Os especialistas ainda não conseguiram definir qual o tipo de nanismo de Priscila, que tem 91cm. O marido dela, com 1,30m, e o filho de 5 anos são acondroplásicos, e toda a família tem a saúde perfeita. O mesmo não ocorre em outras anomalias que causam baixo crescimento. Na osteogênese imperfeita, por exemplo, mais conhecida como síndrome dos ossos de vidro, partes do esqueleto ficam, além de curtas, frágeis. O drama desses pacientes foi retratado no filme Corpo fechado, onde o personagem vivido por Samuel L. Jackson sofreu dezenas de fraturas ao longo da vida. “Nesse caso, o defeito ocorre na produção de colágeno, uma proteína que garante a resistência dos ossos”, detalha Raskin.

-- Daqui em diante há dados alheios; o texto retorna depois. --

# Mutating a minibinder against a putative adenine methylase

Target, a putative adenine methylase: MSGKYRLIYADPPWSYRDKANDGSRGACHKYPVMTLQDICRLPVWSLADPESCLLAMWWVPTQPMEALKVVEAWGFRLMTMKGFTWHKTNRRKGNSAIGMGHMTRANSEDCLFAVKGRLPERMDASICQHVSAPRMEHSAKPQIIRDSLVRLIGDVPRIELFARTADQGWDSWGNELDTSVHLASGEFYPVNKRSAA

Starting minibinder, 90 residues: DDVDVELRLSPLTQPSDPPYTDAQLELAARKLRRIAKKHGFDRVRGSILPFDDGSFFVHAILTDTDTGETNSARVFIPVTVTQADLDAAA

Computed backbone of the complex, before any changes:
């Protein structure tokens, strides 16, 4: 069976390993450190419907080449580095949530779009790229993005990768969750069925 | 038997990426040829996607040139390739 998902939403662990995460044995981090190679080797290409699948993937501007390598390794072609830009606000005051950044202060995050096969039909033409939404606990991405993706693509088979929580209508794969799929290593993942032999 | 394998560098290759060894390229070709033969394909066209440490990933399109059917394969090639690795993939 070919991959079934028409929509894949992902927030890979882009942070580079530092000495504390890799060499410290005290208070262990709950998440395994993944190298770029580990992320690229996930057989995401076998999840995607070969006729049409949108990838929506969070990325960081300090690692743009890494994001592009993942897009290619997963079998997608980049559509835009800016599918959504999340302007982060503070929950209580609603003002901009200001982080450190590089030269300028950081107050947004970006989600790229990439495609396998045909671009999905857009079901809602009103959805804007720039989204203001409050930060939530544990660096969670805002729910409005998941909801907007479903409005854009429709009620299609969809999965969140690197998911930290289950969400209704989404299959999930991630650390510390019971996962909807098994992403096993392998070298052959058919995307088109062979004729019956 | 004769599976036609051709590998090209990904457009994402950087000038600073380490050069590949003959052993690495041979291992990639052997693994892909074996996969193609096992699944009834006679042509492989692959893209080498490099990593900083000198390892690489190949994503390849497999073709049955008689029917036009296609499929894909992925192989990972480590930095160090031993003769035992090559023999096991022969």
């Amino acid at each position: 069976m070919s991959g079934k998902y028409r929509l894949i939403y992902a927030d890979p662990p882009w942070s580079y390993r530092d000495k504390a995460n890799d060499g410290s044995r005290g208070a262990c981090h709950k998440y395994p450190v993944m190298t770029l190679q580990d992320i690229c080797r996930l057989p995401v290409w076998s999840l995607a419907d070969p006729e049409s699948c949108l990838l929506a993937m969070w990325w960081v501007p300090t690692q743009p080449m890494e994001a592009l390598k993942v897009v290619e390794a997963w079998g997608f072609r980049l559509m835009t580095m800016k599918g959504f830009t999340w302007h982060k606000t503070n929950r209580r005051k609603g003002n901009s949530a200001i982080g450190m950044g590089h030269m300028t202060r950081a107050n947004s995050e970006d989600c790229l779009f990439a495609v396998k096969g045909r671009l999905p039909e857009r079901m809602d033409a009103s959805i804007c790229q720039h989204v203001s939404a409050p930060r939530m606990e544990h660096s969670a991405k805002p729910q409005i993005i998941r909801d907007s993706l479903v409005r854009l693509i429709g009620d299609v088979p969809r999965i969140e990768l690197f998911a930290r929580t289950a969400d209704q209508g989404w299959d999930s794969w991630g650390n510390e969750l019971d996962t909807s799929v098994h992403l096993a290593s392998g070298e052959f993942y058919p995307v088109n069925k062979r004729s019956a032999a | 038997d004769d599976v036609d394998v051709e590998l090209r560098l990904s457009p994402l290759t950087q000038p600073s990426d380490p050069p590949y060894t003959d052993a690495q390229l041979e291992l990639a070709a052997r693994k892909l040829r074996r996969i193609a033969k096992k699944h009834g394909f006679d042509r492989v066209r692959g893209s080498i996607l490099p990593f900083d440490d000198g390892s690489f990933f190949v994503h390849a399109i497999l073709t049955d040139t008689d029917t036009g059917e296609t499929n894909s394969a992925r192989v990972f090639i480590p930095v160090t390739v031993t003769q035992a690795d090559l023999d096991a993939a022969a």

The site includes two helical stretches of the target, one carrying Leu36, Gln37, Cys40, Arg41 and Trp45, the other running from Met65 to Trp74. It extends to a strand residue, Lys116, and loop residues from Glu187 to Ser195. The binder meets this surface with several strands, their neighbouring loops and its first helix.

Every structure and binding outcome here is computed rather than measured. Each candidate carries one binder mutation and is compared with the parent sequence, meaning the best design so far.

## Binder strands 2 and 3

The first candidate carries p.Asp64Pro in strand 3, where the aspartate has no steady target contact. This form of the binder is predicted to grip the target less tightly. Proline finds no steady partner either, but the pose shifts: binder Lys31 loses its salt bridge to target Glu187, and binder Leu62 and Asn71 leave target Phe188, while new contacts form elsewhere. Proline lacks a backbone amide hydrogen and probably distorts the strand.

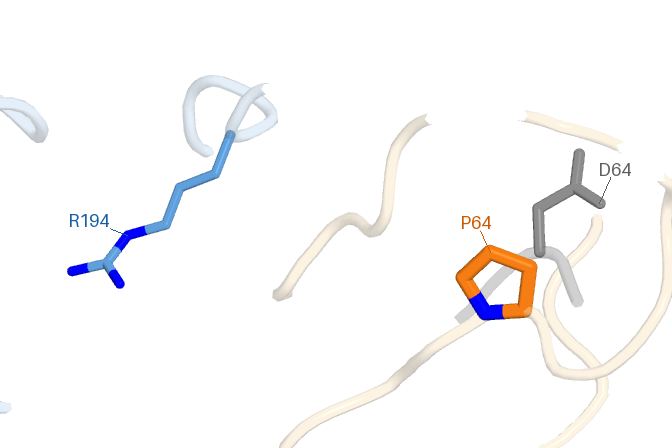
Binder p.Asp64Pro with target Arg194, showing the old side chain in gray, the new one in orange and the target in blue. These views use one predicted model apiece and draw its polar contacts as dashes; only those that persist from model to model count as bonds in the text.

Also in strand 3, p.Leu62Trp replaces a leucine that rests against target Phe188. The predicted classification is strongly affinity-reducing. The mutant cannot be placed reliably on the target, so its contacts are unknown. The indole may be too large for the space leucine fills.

As anomalias genéticas também podem afetar a produção de hormônios, o combustível que o corpo utiliza para crescer. Há dezenas de patologias provocadas por esse tipo de problema. Uma das principais é a síndrome de Turner, que ocorre quando há apenas um cromossomo X na mulher, em vez de dois. “A mutação atrapalha a formação do ovário da menina, que já nasce com baixa estatura. A doença pode ser suavizada com a administração de hormônios do crescimento, mas, em muitos casos, a jovem tem dificuldades para desenvolver caracteres sexuais secundários”, explica o diretor da Sociedade Brasileira de Genética Médica.

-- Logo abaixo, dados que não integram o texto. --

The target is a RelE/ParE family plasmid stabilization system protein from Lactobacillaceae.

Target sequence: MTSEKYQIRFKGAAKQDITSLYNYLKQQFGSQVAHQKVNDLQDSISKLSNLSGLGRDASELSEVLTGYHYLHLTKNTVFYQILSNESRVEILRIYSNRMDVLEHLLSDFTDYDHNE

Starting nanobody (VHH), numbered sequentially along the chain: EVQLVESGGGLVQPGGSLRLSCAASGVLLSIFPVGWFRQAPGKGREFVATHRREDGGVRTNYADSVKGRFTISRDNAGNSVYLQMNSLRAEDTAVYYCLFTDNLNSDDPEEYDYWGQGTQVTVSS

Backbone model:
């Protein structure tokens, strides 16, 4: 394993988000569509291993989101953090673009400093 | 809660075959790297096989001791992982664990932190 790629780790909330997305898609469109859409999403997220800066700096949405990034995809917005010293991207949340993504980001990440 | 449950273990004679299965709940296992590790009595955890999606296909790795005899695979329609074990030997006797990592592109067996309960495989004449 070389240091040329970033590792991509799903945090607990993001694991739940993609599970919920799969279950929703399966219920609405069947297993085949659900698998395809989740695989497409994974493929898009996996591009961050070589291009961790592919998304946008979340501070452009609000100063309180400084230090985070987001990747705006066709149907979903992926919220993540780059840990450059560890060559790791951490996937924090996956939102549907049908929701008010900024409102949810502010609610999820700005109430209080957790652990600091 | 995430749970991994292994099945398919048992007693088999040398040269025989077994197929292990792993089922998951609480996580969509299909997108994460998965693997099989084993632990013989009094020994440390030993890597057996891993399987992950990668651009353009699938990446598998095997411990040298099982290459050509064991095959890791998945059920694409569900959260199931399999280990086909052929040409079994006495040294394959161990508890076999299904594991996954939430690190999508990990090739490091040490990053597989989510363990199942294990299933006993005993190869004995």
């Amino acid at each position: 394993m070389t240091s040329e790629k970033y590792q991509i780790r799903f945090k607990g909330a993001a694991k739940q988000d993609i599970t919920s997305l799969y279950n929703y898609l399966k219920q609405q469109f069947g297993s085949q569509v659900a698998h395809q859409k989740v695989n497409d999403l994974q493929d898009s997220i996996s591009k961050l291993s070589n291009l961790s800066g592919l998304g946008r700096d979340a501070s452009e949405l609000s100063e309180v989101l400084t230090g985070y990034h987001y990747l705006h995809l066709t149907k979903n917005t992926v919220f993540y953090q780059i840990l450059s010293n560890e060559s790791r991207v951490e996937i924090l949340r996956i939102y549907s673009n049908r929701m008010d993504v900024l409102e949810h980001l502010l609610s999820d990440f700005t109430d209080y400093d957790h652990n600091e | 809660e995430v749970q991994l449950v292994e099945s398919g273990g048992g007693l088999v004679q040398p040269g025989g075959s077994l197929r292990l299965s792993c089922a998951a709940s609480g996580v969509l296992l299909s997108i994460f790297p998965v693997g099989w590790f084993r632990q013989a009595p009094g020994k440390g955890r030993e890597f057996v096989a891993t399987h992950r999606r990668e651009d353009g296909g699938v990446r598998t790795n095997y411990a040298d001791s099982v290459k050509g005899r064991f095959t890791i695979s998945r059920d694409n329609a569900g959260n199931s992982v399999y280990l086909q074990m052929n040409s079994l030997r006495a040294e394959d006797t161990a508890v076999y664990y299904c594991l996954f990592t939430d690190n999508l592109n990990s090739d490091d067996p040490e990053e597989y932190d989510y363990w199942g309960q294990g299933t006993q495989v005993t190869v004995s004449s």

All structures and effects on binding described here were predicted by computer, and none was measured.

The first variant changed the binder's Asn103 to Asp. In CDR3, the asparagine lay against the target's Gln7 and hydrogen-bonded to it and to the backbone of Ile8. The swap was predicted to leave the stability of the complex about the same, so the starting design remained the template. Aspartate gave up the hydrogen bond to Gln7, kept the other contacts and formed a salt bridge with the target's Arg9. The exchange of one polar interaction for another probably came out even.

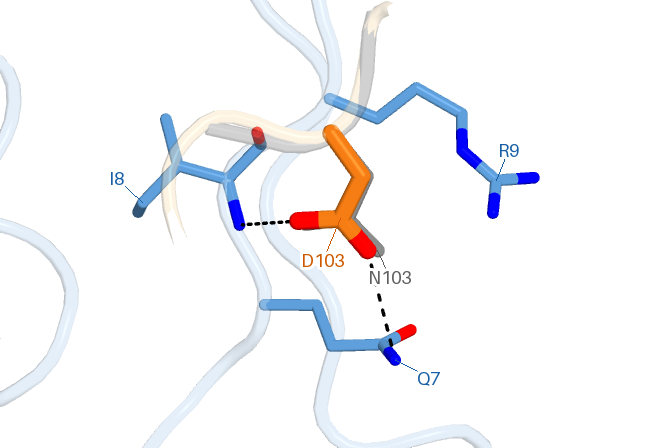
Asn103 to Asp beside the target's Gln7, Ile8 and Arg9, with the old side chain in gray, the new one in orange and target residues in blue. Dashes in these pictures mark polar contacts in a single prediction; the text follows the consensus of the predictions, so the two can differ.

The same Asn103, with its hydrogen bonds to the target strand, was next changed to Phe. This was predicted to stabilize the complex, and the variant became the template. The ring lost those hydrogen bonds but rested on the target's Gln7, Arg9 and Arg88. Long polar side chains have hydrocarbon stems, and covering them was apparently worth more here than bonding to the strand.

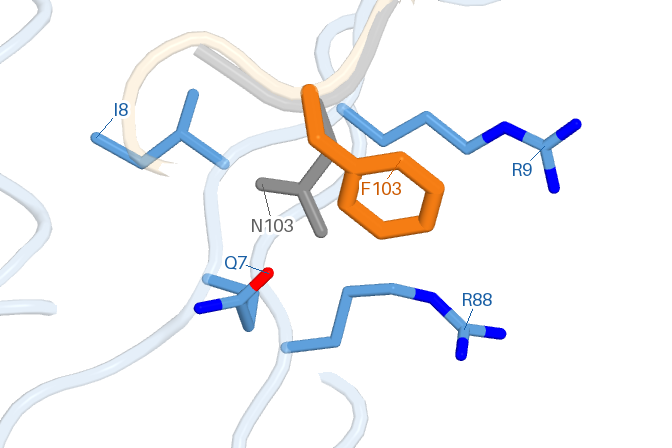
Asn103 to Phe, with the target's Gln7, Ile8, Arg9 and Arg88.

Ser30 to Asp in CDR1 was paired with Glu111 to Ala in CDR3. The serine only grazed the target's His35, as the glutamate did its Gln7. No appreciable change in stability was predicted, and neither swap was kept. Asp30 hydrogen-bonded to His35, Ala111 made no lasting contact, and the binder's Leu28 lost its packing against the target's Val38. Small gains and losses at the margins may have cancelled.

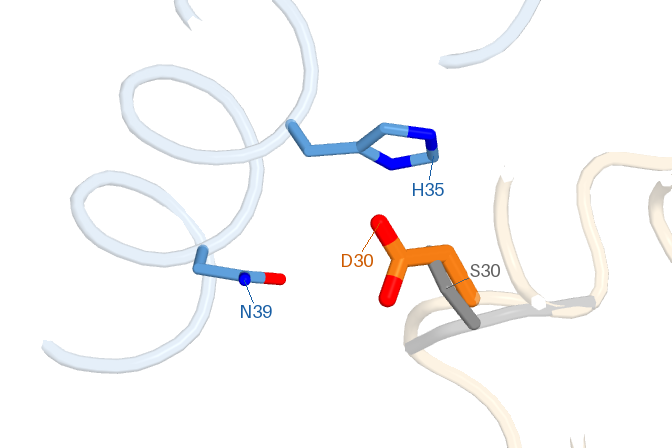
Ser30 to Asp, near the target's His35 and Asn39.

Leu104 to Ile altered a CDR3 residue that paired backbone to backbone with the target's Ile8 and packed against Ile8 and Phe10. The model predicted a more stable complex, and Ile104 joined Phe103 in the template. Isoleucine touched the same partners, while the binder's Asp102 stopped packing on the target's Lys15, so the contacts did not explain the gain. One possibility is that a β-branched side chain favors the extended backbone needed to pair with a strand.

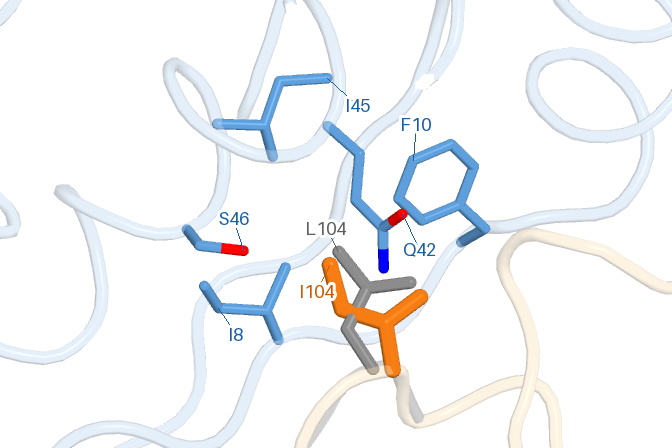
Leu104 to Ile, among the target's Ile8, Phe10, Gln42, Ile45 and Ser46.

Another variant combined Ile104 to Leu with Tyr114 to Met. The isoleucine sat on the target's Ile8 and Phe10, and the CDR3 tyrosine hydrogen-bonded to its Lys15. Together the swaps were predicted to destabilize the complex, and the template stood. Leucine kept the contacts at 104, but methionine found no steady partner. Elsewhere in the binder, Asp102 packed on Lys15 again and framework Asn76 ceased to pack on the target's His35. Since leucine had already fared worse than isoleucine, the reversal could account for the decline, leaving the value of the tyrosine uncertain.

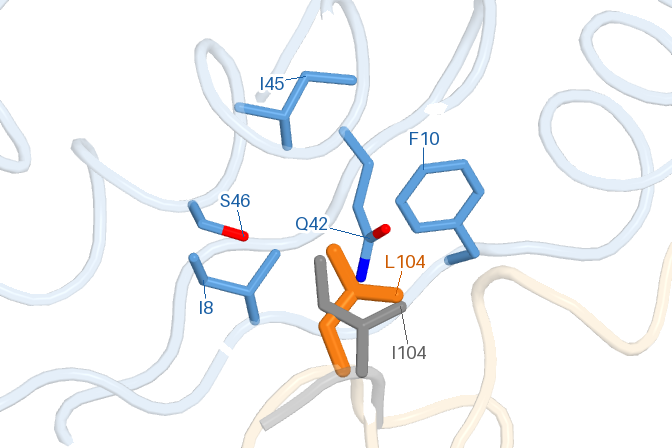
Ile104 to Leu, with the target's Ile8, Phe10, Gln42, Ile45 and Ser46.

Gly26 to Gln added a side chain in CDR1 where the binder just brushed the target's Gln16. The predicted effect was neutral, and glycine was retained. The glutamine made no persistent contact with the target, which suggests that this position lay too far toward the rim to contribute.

Esse é, inclusive, um dos desafios que a medicina enfrenta para ajudar pessoas com nanismo. Se o defeito atinge a produção de apenas uma proteína, é possível que isso seja contornado com medicamentos. “O problema é que, frequentemente, há mais de um gene alterado e, em outras situações, nós ainda não sabemos como a proteína se comporta”, diz Salmo Raskin. Ele e outros especialistas lembram que nanismo não é a mesma coisa que ser baixinho. “Muita gente aparece no consultório se queixando de baixa estatura, sem considerar seu histórico familiar. Não é doença ter 1,60m. O nanismo só passa a ser considerado em pessoas com menos de 1,40m, 1,30m”, comenta o endocrinologista Marcello Bronstein, do Hospital das Clínicas de São Paulo, um dos maiores estudiosos do tema no país.
Mundo de gigantes
Para os que cresceram apenas até 1 metro e bem pouco, o cotidiano exige certo jogo de cintura. A começar pela convivência escolar. “Antes de Milena começar no colégio, conversamos com a professora e com a orientadora educacional. Fomos bem francos sobre as possibilidades, especialmente no que se refere a jogos e brincadeiras com crianças maiores”, conta Haroldo Gomes. Esse acerto também foi feito quando Priscila estava no ensino fundamental. Ela lembra que não deixou de praticar nenhuma atividade física, somente permanecia na quadra por menos tempo que as colegas.
Dentro de casa, a família de Priscila optou por manter as coisas no tamanho normal. “Temos alguns interruptores mais baixos, mas é só. O resto é feito com banquinho. Foi uma escolha, porque lá fora os lugares não são adaptados, a gente é que precisa se virar”, diz. A dificuldade existe para todas as pessoas com necessidades especiais, mas pode ser ainda mais crítica para quem tem nanismo. Priscila não consegue usar o caixa eletrônico para cadeirantes, por exemplo. “Eu alcanço as teclas, mas não vejo a tela por causa do reflexo. Infelizmente, tenho que dar minha senha para os auxiliares do banco.”
Essas situações, contudo, não são o pior. “A principal barreira é a cultural. É preciso expor um modelo positivo da pessoa com nanismo, ao contrário do que aparece frequentemente, com pequenos sendo palhaços ou abusados por pessoas maiores”, diz Haroldo Gomes. Priscila concorda. “O mundo pode se adaptar, a gente briga, entra na Justiça. O mais difícil de mudar é o ser humano, ensinar o respeito pela diferença do outro.”